FERS Sick Leave Reimbursement Moves Forward In Congress

Employees covered by the Federal Employees Retirement System (FERS) would receive credit for unused sick leave towards their retirement annuities under a bill passed by the U.S. House of Representatives last night. Added as a provision of the Family Smoking Prevention and Tobacco Control Act, HR 1108, the bill would treat unused sick leave similarly to that of employees covered by the Civil Service Retirement System (CSRS).

Introduced by Rep. James Moran, D-VA, long a champion of retirement fairness for FERS employees, the bill would provide credit towards retirement annuities for 75% of sick leave for those retiring within the first three years of enactment, and full credit for those retiring after three years. “Our current use-it-or-lose-it sick leave system for FERS employees hurts productivity and increases training costs,” said Moran. As passed last night, the bill is more generous than Moran’s previous proposal, HR 5573, which would have paid FERS employees a lump-sum upon retirement for unused sick leave up to $10,000.

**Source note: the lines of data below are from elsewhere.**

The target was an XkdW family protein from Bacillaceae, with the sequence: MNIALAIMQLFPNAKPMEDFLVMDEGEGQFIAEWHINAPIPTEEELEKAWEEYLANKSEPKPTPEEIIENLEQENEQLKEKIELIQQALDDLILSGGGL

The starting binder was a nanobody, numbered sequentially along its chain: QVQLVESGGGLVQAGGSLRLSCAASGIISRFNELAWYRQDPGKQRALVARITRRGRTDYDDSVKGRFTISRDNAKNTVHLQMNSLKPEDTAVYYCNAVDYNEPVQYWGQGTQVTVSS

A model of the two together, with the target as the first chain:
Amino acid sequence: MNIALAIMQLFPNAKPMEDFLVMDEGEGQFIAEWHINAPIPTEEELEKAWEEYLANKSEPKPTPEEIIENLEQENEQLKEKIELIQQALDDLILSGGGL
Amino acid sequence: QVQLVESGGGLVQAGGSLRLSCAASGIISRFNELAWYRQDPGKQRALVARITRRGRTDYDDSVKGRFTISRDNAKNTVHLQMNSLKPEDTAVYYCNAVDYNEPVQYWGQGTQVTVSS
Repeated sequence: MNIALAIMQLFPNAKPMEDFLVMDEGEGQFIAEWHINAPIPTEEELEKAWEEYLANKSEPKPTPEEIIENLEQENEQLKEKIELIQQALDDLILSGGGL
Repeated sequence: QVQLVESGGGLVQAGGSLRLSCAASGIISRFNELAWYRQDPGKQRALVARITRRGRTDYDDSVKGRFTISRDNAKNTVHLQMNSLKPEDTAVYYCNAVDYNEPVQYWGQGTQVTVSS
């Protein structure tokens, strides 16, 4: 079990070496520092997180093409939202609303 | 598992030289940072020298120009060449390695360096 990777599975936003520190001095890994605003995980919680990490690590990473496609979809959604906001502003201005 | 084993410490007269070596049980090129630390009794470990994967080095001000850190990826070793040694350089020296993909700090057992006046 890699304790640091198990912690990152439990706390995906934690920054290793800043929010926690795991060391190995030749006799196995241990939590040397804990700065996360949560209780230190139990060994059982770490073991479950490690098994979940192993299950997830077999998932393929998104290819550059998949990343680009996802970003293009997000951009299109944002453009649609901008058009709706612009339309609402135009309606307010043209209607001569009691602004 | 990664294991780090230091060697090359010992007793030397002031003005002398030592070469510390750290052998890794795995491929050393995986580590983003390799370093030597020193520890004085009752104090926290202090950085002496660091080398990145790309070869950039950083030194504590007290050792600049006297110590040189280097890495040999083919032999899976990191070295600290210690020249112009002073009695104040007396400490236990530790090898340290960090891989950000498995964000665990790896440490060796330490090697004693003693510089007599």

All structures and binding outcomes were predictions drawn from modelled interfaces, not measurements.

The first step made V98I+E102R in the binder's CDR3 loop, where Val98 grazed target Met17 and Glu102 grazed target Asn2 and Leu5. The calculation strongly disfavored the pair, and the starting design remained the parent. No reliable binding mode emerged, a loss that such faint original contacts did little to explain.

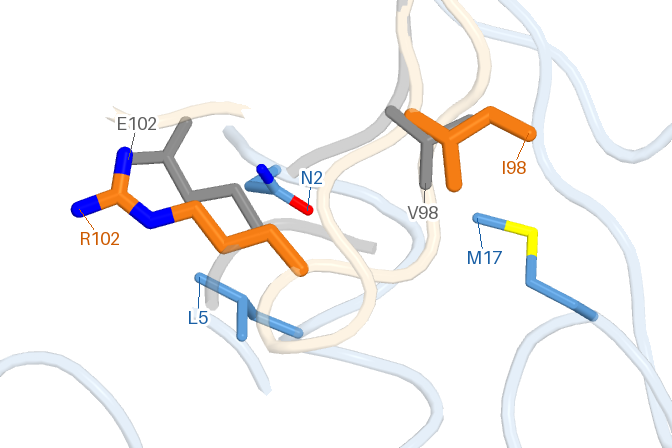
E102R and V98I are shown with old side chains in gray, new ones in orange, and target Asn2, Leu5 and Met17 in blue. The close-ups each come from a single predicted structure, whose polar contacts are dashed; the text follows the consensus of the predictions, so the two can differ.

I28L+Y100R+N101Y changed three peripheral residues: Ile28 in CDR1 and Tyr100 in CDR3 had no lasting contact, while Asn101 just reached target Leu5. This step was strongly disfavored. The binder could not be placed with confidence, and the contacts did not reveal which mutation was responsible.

The bill, which faces a veto-threat from President Bush, was passed by a veto-proof margin of 326-102 (find out how your Member of Congress voted here). It now heads to the Senate, where a spokeswoman for Sen. Edward Kennedy said “We’re hopeful it’ll move in the fall,” after Congress returns from its August recess. However, the current Senate bill does not contain the FERS sick leave provision, and the ultimate fate of the provision may be decided in a House-Senate conference committee if the Senate is able to pass its version of the bill.